Kamala Harris ha ritirato la sua candidatura alla presidenza degli Stati Uniti

All'inizio delle primarie Democratiche era data tra i favoriti, ma dopo diversi inciampi aveva perso molti consensi nei sondaggi

(AP Photo/Chris Carlson)
(AP Photo/Chris Carlson)

La senatrice americana Kamala Harris ha ritirato la sua candidatura alla presidenza degli Stati Uniti. Harris si era candidata alle primarie del Partito Democratico circa un anno fa e nelle prime settimane era considerata fra i favoriti per ottenere la nomination, ma nel corso della campagna elettorale – le primarie vere e proprie inizieranno nel febbraio del 2020 – aveva perso moltissimi consensi, e al momento era data intorno al 3 per cento a livello nazionale.

Harris ha 55 anni e dopo essere stata l’apprezzata e popolare procuratrice generale in California, nel 2017 era stata eletta in Senato col Partito Democratico. Da anni era considerata una dei leader più promettenti del partito, e per via delle sue credenziali – pragmatica ma abbastanza di sinistra, e con parecchia esperienza politica alle sue spalle – in molti ritenevano che potesse attrarre diversi settori dell’elettorato Democratico, da quello moderato a quello radicale. La sua campagna elettorale, però, è stata un mezzo disastro, come osservato nelle ultime settimane da diversi giornali americani fra cui il New York Times e Politico.

Per prima cosa, Harris e diversi analisti Democratici hanno probabilmente sottovalutato il criterio dell’eleggibilità, che invece secondo diversi analisti sta molto a cuore al loro elettorato: l’attuale presidente Donald Trump è talmente sgradito agli elettori Democratici – fra cui ha una popolarità intorno al 5 per cento – che molti di loro tengono conto della forza di attrazione che un eventuale candidato potrebbe esercitare su un elettorato moderato o indipendente.

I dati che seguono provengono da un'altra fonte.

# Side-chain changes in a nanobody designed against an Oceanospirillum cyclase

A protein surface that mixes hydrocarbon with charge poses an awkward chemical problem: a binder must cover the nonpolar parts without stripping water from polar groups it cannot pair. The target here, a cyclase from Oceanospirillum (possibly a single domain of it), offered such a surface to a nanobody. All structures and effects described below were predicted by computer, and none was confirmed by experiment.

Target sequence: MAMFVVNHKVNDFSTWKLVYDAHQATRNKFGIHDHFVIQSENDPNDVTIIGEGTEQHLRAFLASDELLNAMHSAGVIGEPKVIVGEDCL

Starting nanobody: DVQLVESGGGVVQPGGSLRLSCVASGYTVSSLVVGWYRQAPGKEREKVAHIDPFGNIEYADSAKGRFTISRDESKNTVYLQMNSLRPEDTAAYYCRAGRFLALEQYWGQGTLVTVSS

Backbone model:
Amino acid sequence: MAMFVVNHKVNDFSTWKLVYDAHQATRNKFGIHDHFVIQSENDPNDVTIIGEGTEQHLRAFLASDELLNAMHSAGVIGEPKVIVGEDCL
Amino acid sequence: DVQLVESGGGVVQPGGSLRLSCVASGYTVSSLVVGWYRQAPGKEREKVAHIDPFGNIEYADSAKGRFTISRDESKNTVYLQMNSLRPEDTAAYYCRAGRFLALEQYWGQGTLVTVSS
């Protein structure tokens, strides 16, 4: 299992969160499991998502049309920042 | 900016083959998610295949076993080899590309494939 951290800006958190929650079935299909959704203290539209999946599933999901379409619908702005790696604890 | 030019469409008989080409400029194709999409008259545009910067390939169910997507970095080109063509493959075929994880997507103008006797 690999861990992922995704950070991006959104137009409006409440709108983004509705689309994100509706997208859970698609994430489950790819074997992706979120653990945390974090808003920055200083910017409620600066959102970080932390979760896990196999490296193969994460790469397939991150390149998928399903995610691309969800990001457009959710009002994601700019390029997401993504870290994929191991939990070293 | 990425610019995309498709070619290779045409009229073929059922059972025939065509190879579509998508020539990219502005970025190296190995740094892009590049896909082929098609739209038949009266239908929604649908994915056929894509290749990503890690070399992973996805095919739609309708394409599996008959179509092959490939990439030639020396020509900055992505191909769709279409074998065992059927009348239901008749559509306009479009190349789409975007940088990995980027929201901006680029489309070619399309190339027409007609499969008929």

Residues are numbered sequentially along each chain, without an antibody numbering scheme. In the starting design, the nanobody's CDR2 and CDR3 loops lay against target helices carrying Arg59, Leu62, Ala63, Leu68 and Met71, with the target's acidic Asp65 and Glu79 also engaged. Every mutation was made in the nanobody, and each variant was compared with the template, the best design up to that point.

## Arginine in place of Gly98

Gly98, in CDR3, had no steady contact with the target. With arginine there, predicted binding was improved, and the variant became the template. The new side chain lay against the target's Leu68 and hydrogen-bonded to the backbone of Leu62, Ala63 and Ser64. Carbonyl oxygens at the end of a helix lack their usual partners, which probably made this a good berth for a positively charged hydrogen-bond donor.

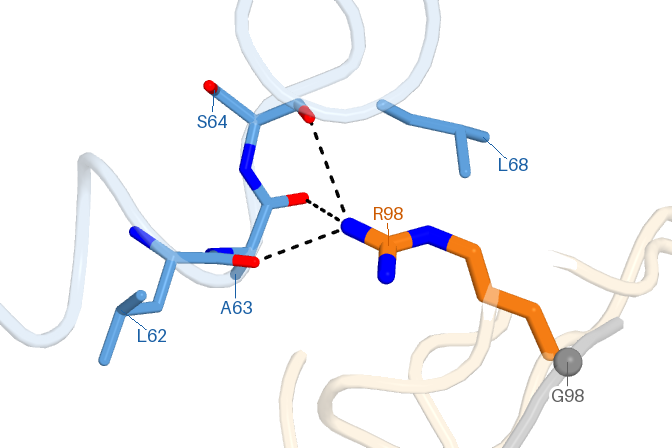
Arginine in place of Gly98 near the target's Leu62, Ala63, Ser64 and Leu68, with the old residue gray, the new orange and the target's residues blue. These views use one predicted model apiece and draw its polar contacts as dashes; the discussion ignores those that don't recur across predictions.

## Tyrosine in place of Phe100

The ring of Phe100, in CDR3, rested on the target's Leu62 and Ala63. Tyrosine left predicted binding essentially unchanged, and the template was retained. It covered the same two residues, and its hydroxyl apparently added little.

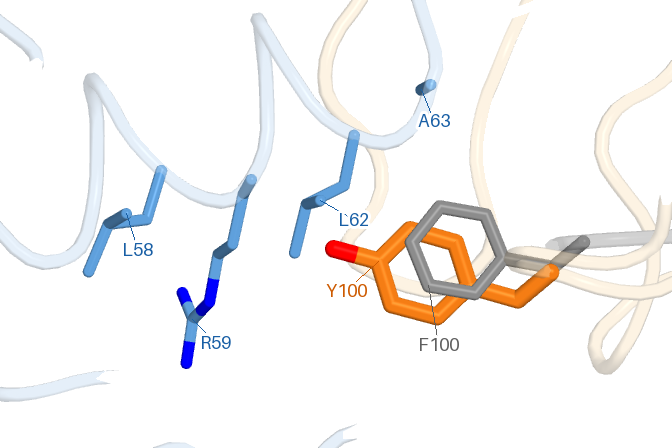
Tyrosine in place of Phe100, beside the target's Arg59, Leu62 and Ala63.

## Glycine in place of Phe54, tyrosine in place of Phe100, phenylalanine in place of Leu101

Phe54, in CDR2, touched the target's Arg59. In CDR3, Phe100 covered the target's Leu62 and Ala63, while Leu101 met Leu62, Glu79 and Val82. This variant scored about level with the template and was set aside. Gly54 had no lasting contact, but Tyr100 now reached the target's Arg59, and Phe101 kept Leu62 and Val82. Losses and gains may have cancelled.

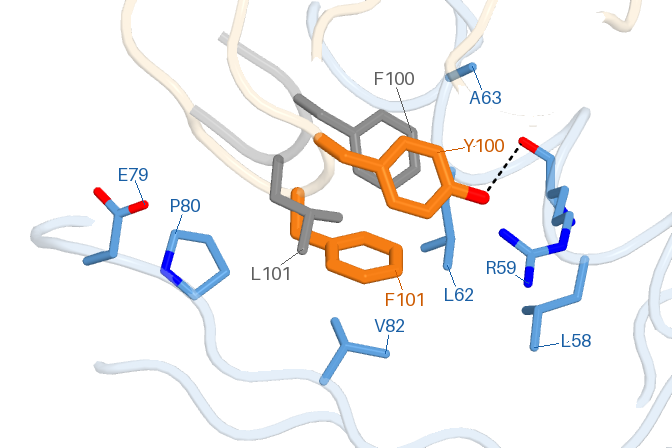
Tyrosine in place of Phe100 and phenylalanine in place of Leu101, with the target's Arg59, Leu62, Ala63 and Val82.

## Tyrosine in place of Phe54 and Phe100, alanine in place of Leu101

È un ragionamento che per forza di cose aiuta candidati percepiti come più “tradizionali”, quindi in sostanza bianchi, moderati e preferibilmente maschi. È la stessa ragione per cui fra i candidati Democratici sono rimasti pochissimi membri di minoranze etniche, e per la quale nelle ultime settimane sia Harris sia Elizabeth Warren hanno perso parecchi consensi. Sono invece aumentati nettamente quelli per Pete Buttigieg, il giovane sindaco di una città dell’Indiana che al momento è persino dato in vantaggio nei primi due stati in cui si voterà alle primarie, l’Iowa e il New Hampshire (due posti che a loro volta tendono a premiare i candidati più moderati).

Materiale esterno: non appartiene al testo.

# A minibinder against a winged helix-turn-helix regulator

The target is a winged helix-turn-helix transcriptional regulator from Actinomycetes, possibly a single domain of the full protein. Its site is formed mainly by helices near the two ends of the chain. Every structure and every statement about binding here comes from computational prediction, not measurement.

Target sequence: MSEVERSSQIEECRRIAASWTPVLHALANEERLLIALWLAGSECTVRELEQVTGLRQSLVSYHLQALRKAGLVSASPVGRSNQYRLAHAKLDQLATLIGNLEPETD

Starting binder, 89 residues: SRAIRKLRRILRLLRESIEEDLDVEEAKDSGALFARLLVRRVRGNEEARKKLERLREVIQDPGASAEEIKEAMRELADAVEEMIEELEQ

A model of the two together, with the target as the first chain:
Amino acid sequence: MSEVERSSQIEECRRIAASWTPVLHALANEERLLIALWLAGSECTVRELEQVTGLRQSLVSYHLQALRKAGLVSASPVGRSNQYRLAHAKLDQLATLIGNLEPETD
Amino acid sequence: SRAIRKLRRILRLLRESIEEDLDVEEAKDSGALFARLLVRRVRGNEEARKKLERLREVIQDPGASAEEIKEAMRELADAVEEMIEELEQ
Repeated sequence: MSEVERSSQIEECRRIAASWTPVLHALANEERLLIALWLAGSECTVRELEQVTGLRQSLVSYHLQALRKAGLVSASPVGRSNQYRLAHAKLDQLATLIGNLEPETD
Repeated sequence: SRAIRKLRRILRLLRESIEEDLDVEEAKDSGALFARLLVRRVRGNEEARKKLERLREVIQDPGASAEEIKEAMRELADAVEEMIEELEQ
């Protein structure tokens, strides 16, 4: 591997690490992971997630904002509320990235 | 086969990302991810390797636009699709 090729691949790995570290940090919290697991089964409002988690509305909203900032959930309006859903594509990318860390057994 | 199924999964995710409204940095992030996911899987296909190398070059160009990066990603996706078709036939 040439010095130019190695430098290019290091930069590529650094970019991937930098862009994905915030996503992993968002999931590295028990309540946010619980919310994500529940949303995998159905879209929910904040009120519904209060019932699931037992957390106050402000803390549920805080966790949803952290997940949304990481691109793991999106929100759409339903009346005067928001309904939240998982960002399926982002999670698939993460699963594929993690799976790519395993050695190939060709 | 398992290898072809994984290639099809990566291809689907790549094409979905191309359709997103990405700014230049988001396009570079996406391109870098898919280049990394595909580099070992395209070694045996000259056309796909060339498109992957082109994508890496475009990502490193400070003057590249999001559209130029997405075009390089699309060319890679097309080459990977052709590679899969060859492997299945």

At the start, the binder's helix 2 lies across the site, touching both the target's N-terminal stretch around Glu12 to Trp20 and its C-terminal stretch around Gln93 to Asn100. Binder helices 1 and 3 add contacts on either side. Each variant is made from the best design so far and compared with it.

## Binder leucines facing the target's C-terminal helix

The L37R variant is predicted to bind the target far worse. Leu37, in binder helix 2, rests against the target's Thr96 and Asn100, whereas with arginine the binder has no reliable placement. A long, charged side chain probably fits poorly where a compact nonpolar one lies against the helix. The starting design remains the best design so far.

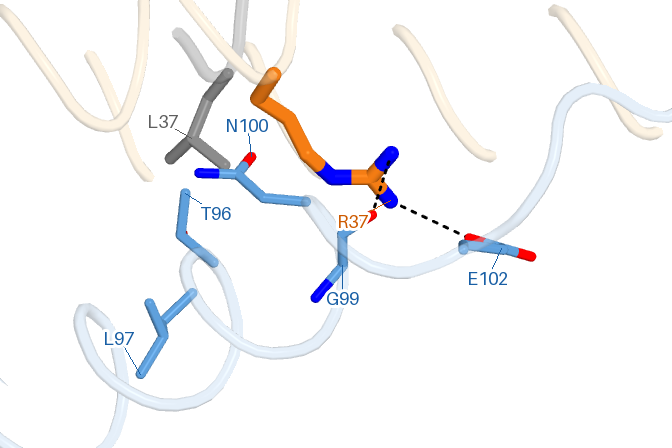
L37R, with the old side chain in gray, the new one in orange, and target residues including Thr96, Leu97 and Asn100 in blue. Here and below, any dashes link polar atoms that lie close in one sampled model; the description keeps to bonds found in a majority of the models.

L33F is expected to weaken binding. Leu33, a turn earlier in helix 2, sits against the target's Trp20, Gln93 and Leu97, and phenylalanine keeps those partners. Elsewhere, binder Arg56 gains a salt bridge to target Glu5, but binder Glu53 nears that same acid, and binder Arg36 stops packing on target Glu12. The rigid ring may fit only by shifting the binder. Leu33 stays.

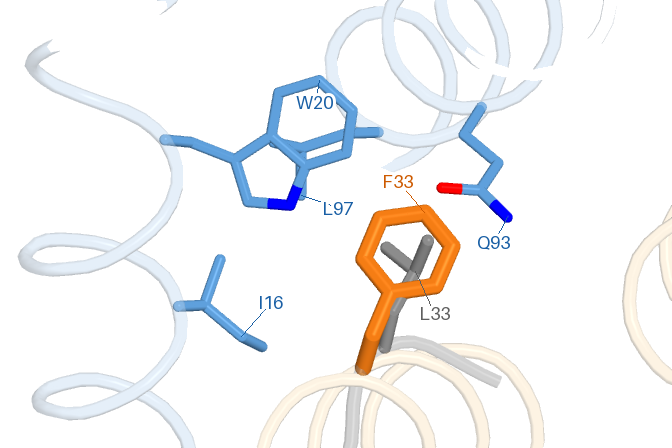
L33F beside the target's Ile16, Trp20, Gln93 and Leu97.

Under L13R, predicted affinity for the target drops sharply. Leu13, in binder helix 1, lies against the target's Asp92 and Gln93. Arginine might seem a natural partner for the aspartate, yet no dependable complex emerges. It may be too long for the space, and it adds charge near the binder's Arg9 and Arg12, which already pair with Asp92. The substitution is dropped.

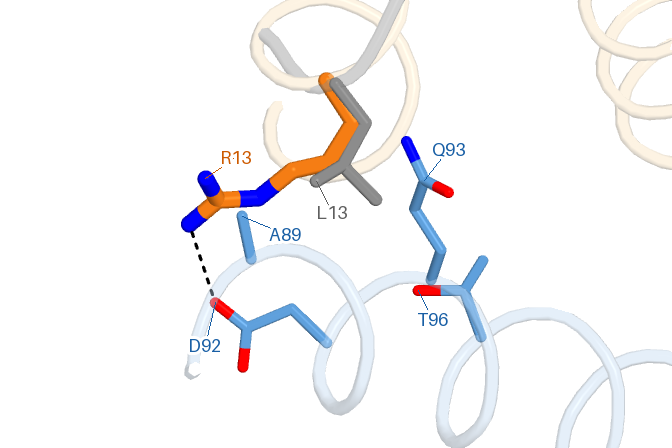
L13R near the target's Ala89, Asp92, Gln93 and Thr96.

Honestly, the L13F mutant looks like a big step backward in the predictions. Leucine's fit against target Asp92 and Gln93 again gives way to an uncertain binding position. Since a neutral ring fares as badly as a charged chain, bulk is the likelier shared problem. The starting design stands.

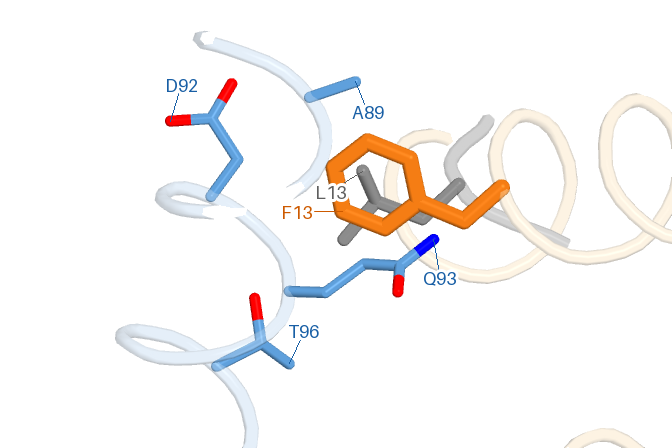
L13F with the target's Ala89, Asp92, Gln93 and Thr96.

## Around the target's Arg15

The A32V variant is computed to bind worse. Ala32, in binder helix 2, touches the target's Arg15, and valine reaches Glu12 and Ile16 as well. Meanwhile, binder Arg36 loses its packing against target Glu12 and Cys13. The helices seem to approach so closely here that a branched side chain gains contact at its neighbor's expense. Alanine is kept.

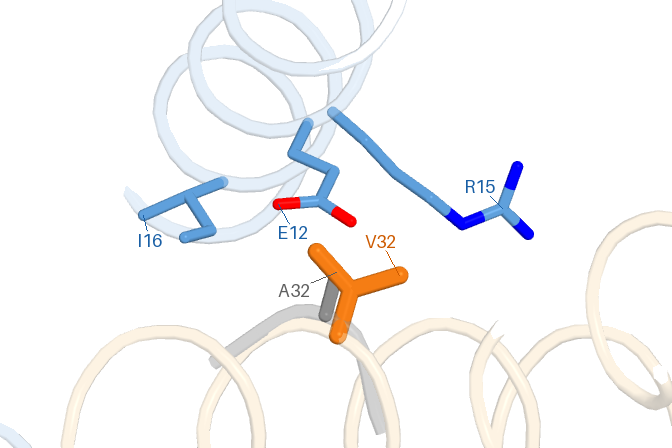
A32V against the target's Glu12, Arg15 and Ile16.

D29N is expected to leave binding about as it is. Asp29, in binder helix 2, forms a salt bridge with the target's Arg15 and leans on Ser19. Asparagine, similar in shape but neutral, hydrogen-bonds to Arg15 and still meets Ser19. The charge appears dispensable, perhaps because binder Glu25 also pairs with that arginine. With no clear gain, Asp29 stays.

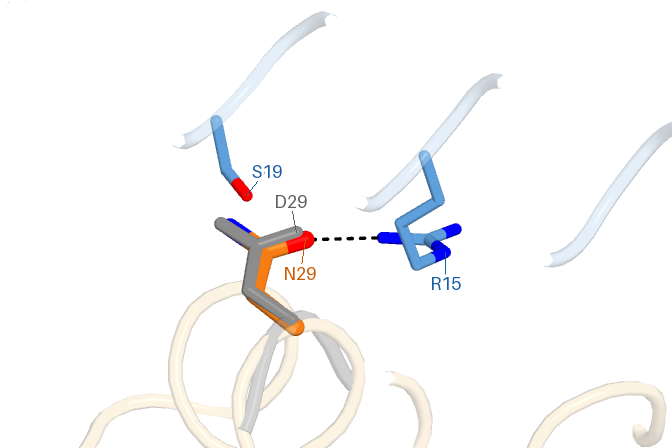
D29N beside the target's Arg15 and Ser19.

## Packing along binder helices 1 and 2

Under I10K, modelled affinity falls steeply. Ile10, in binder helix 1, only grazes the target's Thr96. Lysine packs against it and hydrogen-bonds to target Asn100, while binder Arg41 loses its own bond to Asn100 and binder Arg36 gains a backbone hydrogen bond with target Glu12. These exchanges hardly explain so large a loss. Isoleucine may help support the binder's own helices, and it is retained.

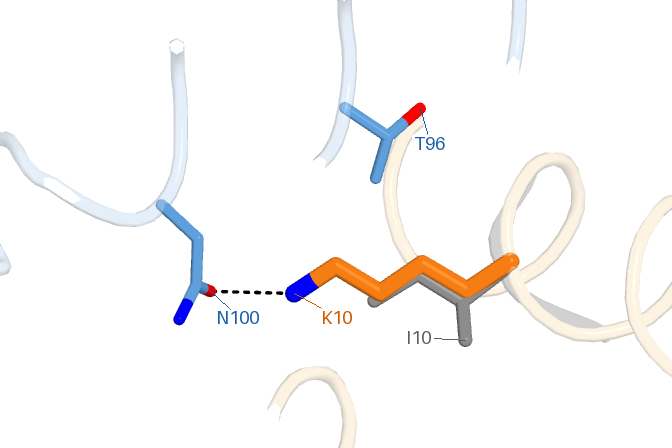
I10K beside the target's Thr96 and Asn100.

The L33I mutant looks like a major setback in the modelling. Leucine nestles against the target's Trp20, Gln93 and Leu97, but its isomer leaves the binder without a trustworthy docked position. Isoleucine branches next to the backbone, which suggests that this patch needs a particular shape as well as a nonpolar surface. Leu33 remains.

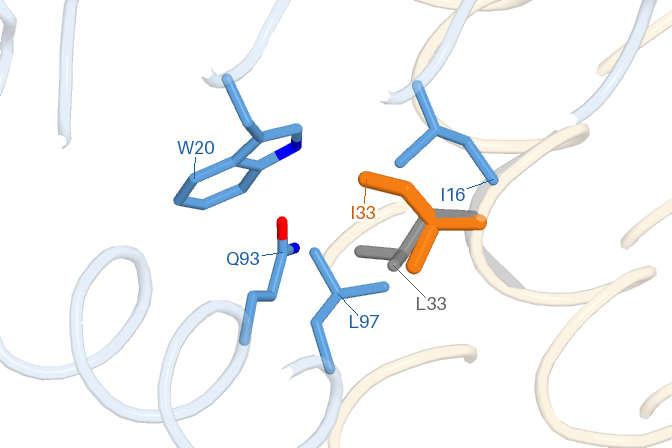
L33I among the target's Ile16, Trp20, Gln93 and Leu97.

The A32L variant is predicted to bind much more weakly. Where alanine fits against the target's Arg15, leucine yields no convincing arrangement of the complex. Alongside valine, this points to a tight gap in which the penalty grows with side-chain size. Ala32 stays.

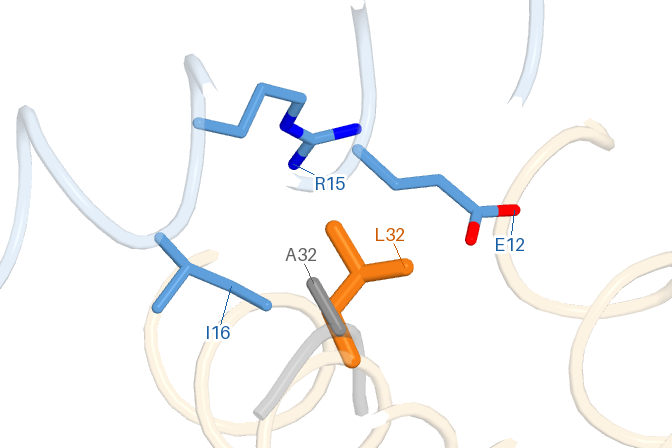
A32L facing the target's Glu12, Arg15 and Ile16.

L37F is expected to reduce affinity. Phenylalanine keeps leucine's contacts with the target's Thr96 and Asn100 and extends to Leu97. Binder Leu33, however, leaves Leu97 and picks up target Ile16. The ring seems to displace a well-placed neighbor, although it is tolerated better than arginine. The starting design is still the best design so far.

Harris, poi, ci ha messo del suo. Non avendo una collocazione precisa, nella prima parte della campagna elettorale era rimasta schiacciata fra le proposte più centriste e quelle di sinistra, facendosi notare soltanto per alcuni duri attacchi a Biden sulla sua vecchia collaborazione con politici razzisti. In seguito, ha cambiato idea più volte sulla sua proposta per riformare il sistema sanitario americano – un altro tema molto caro all’elettorato Democratico – mentre i giornali continuavano a parlare di una gestione molto caotica del suo comitato elettorale; guidato peraltro da sua sorella Maya, una rispettata accademica ed attivista senza alcuna esperienza politica ad alto livello.

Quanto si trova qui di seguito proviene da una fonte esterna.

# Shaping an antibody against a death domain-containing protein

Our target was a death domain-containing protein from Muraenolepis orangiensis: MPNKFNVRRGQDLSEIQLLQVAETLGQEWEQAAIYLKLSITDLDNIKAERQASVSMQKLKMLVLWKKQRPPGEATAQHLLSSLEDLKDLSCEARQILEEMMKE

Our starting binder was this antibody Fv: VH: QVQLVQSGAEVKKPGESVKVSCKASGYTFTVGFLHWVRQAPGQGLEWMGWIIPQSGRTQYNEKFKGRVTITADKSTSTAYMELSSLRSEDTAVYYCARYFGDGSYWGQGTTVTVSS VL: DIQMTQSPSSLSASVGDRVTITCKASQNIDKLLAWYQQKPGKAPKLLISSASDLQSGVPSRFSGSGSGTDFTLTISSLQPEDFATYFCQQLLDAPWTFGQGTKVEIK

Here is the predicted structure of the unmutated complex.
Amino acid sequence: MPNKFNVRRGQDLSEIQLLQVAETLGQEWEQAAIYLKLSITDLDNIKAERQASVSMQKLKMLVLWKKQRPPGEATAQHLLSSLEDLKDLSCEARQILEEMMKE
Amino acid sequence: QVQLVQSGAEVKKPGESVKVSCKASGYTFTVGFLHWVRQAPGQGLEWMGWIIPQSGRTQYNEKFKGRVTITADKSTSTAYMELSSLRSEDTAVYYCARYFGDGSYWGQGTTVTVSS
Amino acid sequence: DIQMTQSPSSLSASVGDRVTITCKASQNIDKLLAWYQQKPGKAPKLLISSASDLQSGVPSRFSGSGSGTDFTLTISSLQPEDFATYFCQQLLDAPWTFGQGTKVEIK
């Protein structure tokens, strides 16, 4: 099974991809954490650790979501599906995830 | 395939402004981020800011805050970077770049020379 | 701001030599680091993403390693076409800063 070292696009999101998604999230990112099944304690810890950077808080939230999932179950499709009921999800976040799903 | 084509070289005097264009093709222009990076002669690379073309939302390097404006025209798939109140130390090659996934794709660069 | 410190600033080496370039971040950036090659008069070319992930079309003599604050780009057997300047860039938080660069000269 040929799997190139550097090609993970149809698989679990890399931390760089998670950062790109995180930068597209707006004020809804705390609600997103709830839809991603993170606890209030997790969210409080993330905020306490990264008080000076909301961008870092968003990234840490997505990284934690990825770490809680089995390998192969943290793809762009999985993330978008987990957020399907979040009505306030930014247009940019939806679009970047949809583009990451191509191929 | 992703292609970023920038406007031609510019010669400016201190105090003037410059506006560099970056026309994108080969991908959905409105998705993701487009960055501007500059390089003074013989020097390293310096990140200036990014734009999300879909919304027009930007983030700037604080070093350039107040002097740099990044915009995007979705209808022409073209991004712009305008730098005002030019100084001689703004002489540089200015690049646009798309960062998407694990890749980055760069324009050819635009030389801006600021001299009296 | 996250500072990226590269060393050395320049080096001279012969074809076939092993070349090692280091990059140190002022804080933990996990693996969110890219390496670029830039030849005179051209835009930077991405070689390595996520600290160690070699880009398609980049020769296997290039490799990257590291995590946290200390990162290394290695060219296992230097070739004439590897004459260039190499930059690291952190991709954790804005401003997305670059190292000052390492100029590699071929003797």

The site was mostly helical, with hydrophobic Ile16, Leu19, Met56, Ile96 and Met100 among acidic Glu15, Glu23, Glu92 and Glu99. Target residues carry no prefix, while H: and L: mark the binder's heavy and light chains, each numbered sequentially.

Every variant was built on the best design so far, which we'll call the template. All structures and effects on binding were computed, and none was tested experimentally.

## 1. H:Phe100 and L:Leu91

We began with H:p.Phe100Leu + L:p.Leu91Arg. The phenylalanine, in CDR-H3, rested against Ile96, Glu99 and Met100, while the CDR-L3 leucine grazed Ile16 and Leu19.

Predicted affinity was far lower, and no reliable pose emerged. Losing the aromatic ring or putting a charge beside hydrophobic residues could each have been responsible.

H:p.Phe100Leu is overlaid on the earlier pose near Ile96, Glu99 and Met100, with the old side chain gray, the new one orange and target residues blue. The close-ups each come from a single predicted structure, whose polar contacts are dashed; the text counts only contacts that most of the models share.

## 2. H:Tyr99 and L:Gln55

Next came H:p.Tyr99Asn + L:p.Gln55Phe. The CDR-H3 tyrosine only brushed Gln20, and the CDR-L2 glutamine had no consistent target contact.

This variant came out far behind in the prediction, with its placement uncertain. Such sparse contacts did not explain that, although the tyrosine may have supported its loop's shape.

Alcuni giornalisti hanno fatto notare che Harris ha ritirato la sua candidatura pochi giorni prima che scadessero i termini per presentarsi alle primarie in California, lo stato natale di Harris, in cui una sua eventuale sconfitta avrebbe danneggiato la sua immagine. Secondo questa lettura, nei prossimi mesi Harris potrebbe decidere di candidarsi per rinnovare il suo mandato da senatrice, che scade nel 2022.